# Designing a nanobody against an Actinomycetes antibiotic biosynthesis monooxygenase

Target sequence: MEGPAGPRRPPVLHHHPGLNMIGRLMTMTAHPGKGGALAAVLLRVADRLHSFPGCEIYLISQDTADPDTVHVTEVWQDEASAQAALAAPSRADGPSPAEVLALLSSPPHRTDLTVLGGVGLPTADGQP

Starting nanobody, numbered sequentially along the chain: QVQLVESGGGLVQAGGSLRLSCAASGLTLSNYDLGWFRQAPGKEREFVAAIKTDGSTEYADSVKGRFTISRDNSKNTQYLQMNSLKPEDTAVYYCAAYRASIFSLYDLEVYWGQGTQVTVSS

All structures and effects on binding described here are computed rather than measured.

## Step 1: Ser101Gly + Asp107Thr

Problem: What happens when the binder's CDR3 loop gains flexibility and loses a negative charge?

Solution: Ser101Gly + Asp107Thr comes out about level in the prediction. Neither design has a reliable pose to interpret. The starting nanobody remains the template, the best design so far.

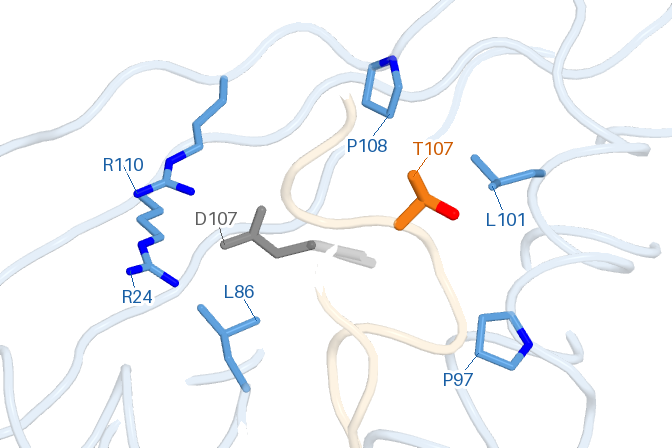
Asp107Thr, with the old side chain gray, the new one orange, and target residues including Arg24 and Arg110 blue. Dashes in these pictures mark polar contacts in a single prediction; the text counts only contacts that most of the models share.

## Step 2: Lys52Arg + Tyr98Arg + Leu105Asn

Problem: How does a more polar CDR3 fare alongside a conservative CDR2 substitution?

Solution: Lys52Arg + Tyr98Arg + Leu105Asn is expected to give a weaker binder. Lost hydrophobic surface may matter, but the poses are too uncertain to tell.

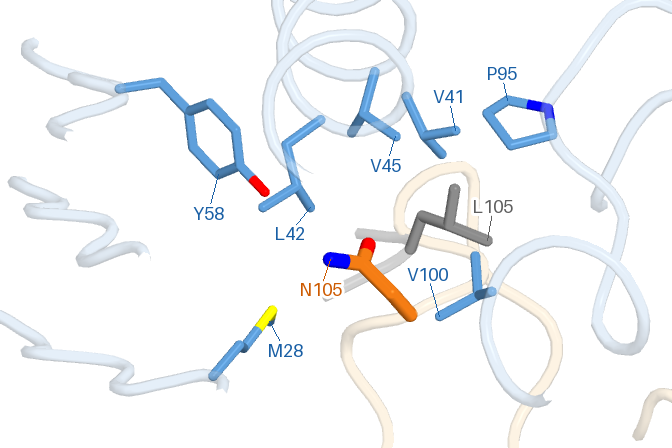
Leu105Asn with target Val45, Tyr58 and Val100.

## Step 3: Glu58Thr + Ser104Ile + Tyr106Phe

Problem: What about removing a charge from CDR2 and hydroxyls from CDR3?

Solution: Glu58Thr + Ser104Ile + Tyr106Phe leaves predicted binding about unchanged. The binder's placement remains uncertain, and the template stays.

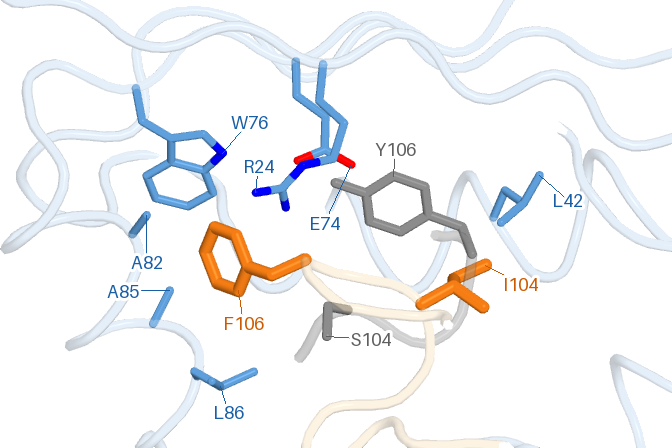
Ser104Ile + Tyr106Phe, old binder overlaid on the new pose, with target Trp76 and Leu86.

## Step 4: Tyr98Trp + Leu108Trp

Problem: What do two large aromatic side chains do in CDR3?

- WHAT THIS TASK INVOLVES
Nothing but the lines from the one containing "Ser104Ile + Tyr106Phe, old" through the final line of the listing above belongs in the answer; set them down exactly.

- RESULT OF THIS EXERCISE
Ser104Ile + Tyr106Phe, old binder overlaid on the new pose, with target Trp76 and Leu86.

## Step 4: Tyr98Trp + Leu108Trp

Problem: What do two large aromatic side chains do in CDR3?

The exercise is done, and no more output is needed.